When snorkeling, you swim with a mask and breathing tube at or near the water's surface and observe the reef or marine life below. The breathing tube, or snorkel, sticks up clear of the water and allows you to breathe through your mouth. It's a low-tech, inexpensive way to explore a shallow reef or look for fish along the sandy bottom of any clear body of water. Snorkeling is very simple to master -- all you need is a mask, snorkel, swim fins and knowledge of a few techniques.
Assembly and Spit Shine
Attach the snorkel to your diving mask on the left side by pulling the keeper tab -- it holds the snorkel on the strap -- away from the tube and sliding it over the mask strap. The snorkel should be positioned just in front of your left ear and the keeper should be in the middle of the tube. Put the mask on, slip the snorkel mouthpiece into your mouth, bite the mouthpiece tabs and wrap your lips around the flexible mouthpiece; lower your head to the water. Adjust the snorkel tube to fit. It should clear the surface of the water and fit easily in your mouth. Before launching yourself over a reef, remove the mask, spit in it, add a little seawater -- or the water from wherever you are snorkeling -- and swish it around to clear the mask and keep it from fogging.
Sightseeing and Spouting
Replace your mask; adjust the snorkel so you grip it firmly and your mouth is sealed around it, and lower yourself into the water. Find a comfortable head position so you can see below the surface while the snorkel tip stays in the air. If water does get into the snorkel tube, clear it by blowing into the tube forcefully. The blast of expelled air will push the water back up and out the top of the tube in a quick spout. Inhale lightly to be sure no water remains in the tube, and then breathe through the snorkel normally.

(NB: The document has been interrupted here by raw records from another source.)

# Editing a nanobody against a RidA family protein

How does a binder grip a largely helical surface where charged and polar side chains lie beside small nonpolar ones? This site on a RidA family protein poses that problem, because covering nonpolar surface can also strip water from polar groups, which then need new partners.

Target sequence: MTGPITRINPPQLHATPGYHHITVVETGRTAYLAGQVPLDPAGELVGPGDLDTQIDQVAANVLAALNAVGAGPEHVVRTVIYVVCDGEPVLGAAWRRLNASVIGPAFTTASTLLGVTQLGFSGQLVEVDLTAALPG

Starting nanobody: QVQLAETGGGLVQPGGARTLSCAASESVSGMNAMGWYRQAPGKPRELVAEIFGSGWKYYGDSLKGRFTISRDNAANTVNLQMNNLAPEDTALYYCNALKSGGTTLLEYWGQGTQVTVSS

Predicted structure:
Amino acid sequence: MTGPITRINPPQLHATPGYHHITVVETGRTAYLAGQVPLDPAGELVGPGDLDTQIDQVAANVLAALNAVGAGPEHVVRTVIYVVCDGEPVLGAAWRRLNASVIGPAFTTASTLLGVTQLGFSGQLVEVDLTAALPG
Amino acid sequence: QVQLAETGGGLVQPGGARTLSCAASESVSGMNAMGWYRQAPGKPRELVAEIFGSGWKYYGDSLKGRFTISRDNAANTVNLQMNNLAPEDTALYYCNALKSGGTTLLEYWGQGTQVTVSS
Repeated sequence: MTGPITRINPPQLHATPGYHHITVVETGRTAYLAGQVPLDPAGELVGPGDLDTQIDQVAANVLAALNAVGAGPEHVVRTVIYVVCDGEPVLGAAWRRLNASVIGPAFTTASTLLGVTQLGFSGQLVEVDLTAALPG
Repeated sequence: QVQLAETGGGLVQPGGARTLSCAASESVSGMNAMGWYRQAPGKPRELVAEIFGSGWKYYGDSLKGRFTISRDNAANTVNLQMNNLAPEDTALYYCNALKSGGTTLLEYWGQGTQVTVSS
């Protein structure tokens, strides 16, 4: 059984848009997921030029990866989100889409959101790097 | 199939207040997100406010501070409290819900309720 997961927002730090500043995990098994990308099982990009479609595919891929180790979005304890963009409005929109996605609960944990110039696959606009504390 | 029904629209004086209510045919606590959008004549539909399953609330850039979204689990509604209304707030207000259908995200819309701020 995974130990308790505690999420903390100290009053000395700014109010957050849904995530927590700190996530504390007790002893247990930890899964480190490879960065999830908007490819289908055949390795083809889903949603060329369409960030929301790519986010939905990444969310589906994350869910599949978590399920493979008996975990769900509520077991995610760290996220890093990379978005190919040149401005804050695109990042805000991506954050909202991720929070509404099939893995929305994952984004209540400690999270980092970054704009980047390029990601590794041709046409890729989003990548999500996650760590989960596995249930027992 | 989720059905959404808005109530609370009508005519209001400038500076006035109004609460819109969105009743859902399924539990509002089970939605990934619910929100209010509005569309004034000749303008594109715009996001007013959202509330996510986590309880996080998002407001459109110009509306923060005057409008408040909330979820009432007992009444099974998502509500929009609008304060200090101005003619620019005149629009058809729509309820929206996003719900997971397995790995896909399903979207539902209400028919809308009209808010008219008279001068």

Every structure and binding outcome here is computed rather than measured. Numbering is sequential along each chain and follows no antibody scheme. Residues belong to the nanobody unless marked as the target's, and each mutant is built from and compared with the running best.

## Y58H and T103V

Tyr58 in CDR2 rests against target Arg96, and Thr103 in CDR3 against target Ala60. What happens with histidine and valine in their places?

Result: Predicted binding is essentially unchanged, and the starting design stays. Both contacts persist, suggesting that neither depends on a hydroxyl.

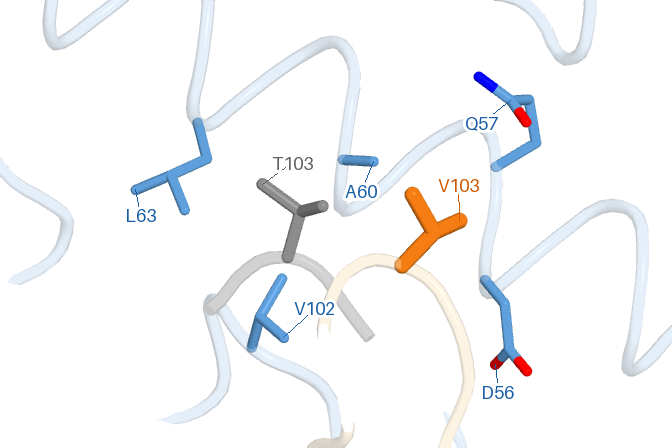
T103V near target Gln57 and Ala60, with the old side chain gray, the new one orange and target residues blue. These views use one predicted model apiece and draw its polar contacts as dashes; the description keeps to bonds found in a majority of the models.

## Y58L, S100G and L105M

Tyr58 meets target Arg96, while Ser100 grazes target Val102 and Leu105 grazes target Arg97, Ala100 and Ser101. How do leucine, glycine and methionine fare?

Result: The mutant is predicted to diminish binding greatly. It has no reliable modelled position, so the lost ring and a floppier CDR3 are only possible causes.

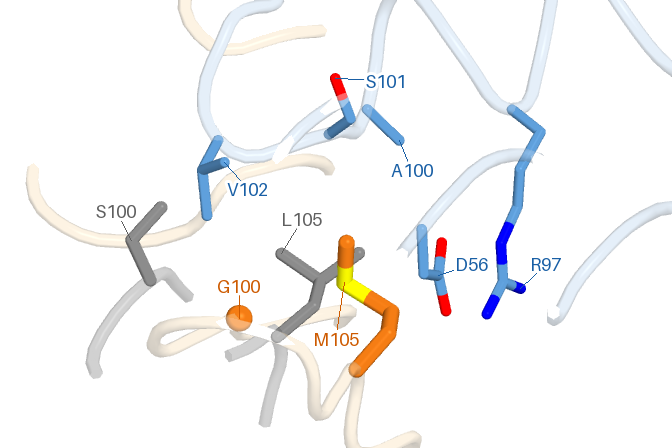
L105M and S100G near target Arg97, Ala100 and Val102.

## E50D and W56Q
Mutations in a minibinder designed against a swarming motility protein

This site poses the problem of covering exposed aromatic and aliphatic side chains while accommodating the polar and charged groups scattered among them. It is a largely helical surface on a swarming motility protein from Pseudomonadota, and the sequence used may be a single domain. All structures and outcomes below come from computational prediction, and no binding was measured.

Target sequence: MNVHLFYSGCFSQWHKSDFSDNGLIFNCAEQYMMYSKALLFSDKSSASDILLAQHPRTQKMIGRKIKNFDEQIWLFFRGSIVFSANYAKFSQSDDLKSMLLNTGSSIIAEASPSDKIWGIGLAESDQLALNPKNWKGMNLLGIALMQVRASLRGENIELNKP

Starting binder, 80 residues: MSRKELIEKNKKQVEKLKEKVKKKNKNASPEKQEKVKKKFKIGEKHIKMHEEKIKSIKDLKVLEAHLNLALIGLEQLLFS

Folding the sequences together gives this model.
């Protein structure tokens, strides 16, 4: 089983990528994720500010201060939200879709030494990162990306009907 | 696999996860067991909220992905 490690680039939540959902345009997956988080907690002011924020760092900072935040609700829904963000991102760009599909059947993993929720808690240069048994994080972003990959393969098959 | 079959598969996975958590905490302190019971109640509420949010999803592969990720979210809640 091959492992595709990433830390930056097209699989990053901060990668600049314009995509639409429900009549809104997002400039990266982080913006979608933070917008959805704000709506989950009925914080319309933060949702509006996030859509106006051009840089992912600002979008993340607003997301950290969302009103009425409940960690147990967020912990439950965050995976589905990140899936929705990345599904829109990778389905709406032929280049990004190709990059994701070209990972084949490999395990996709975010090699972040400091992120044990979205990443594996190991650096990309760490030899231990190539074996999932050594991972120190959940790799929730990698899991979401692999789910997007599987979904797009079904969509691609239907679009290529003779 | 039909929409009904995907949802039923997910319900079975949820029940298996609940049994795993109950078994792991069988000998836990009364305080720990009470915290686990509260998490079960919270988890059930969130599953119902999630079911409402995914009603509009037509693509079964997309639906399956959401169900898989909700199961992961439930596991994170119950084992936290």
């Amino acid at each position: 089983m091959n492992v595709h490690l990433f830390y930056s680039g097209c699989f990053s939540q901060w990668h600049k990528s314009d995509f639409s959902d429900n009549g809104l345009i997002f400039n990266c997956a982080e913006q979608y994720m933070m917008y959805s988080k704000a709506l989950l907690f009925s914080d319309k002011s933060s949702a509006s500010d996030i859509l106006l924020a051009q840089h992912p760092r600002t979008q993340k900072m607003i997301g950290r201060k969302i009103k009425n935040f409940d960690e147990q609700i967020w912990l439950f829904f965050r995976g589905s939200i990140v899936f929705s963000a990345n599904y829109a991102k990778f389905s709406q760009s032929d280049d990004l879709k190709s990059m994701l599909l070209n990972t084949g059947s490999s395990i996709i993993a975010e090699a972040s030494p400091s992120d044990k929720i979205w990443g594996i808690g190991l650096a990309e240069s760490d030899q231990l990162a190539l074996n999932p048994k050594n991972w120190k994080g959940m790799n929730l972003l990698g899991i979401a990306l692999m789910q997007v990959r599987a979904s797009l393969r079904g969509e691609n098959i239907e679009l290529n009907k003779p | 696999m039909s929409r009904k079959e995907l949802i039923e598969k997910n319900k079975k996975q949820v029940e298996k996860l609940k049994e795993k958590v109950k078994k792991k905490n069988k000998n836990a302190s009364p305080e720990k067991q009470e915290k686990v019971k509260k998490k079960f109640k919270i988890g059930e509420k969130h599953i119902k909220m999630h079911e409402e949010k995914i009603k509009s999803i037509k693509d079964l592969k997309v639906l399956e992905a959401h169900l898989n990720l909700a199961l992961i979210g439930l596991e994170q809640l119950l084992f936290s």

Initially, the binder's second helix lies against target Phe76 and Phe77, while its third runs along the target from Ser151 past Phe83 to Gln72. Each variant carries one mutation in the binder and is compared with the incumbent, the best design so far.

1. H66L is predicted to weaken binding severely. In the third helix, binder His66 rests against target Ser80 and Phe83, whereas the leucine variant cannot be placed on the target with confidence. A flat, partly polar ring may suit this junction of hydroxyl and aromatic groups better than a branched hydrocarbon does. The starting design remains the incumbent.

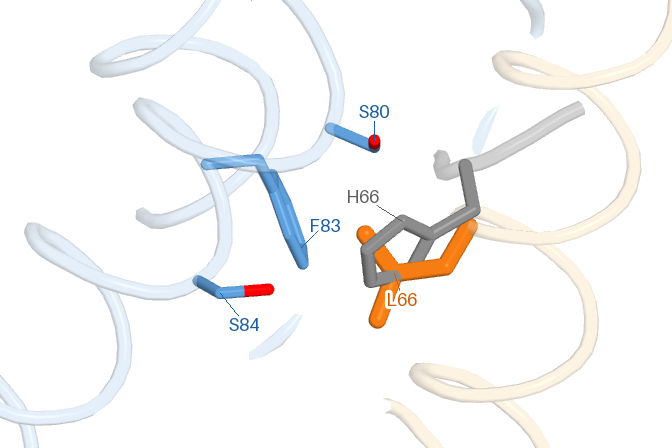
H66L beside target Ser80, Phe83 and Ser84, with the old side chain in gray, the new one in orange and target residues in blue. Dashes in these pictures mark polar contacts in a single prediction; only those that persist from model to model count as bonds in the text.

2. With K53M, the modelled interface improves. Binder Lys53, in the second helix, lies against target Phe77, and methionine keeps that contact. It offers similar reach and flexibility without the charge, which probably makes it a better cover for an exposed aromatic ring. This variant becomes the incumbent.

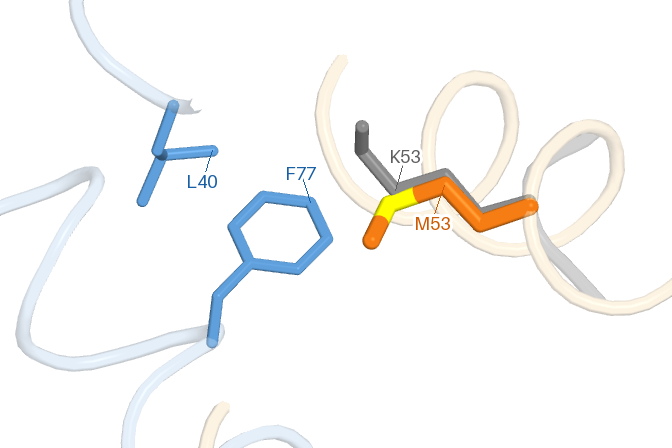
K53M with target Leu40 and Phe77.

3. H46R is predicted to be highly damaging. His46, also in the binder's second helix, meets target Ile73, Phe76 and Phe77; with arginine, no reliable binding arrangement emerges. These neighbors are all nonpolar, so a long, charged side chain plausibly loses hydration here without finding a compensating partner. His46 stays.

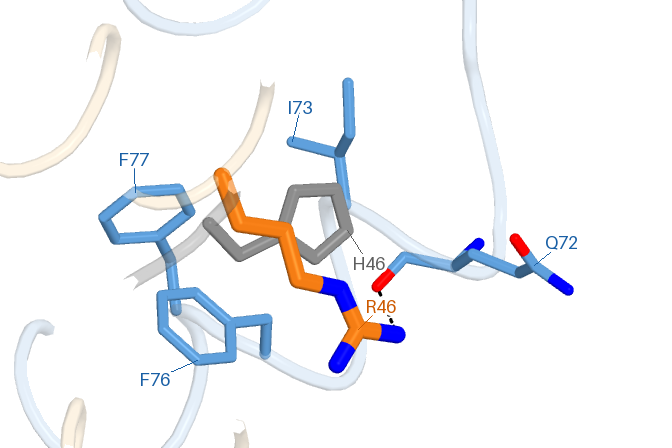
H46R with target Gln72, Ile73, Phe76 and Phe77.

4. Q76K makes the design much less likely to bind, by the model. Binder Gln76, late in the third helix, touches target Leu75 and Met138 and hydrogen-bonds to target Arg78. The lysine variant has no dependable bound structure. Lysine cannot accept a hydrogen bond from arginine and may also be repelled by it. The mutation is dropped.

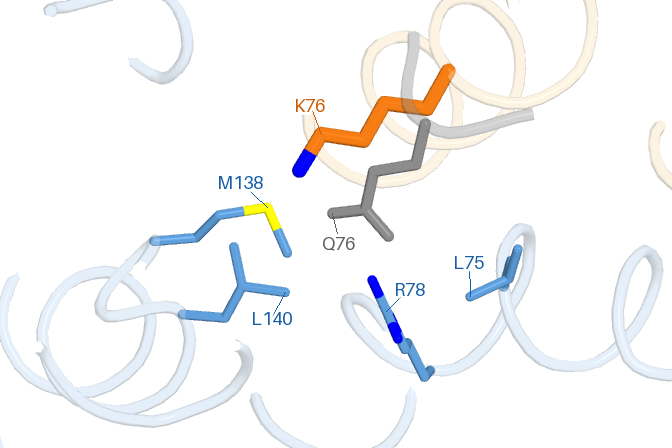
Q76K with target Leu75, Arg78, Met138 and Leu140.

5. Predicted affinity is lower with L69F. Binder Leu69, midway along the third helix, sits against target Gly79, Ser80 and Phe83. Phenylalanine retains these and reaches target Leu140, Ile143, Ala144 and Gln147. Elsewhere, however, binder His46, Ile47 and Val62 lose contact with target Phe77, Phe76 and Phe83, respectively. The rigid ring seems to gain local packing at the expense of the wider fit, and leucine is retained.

Most snorkeling involves shallow water gliding and swimming over interesting underwater terrain. To move efficiently, you need a pair of swim fins to help propel you smoothly through the water. A flutter kick is the easiest maneuver and takes the least effort when you remember to keep your fins under the water's surface. Arms close to your sides, like a fish, or straight out in front will create less drag as you move, conserving your energy. Dive down to examine a fish or formation more closely, and hold your breath as you submerge. Clear the snorkel when you return to the surface by forcefully expelling the water with a blast of air. A snorkel that always seems to have water in it may have a crack in the tube or need to be raised slightly higher out of the water.
Snorkel with a buddy so you can help each other if one of you gets into trouble. Get used to your mask and snorkel breathing before you jump overboard from a dive boat -- you don't want to panic because you have no technique. Protect your back from the sun; water magnifies the glare, and your legs and back are exposed the whole time you're trailing those tropical fish. When rising to the surface after a dive, borrow a trick from scuba divers and keep one arm and hand raised above your head so it breaks the water before you do and can be seen by boaters. It's smart to look up as you rise when open-water snorkeling, so you don't emerge under the boat. Wash snorkeling equipment in clear water after use to preserve it, and check the snorkel for wear before you hit the water.